*What the task asks*:
Among the entries, how many lines hold the word "pentapeptide"? Respond with that number only.

==== Record set ====

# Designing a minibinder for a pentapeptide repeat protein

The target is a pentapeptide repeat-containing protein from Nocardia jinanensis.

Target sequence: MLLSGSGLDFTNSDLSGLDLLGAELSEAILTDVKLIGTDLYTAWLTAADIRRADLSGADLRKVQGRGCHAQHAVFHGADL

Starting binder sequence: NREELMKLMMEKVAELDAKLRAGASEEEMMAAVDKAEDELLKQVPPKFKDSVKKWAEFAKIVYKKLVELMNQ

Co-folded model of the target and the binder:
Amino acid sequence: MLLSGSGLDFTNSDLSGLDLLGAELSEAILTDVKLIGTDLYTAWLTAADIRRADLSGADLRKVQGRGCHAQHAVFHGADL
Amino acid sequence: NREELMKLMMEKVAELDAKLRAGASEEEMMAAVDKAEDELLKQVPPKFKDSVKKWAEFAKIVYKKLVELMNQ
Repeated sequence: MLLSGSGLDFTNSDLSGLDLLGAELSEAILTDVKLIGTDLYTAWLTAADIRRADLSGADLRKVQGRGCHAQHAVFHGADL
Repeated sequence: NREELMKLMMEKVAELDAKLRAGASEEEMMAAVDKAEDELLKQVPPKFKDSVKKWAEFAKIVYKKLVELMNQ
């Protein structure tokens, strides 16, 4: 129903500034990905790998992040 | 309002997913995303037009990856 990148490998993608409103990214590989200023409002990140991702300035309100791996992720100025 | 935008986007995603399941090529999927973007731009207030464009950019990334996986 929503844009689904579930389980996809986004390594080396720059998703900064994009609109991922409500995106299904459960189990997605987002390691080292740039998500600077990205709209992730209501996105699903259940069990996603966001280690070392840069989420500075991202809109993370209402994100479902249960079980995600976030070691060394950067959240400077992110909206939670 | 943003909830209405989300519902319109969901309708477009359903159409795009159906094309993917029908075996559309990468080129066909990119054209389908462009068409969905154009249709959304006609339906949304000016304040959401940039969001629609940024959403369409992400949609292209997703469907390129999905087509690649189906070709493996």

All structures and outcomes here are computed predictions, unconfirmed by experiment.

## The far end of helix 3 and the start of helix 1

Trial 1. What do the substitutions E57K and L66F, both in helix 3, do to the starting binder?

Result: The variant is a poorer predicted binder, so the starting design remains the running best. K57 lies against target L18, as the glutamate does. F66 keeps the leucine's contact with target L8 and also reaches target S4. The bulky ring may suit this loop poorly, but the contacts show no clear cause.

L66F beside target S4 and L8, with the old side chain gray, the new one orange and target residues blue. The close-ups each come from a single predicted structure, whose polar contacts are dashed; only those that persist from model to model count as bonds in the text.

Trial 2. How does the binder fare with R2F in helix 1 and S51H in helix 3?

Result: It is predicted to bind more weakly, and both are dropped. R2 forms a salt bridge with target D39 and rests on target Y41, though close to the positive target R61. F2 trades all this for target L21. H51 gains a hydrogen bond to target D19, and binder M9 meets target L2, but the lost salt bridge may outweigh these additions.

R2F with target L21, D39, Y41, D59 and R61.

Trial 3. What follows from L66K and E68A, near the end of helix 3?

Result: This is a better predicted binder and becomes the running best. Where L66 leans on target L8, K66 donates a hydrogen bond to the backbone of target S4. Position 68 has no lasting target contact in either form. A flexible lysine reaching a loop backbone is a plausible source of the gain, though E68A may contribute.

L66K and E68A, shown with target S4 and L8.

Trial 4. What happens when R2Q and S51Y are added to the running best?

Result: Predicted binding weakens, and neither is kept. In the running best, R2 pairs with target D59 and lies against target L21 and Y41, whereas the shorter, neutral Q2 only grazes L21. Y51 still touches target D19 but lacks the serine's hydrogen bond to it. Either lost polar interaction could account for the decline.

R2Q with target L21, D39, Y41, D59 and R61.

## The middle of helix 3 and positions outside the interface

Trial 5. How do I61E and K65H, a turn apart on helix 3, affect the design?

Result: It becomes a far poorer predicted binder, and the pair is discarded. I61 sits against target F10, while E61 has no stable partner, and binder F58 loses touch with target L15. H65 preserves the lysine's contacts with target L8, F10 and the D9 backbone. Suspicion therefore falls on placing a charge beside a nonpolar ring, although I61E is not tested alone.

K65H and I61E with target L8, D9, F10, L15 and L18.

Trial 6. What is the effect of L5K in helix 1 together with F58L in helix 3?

====

*Answer box*:
2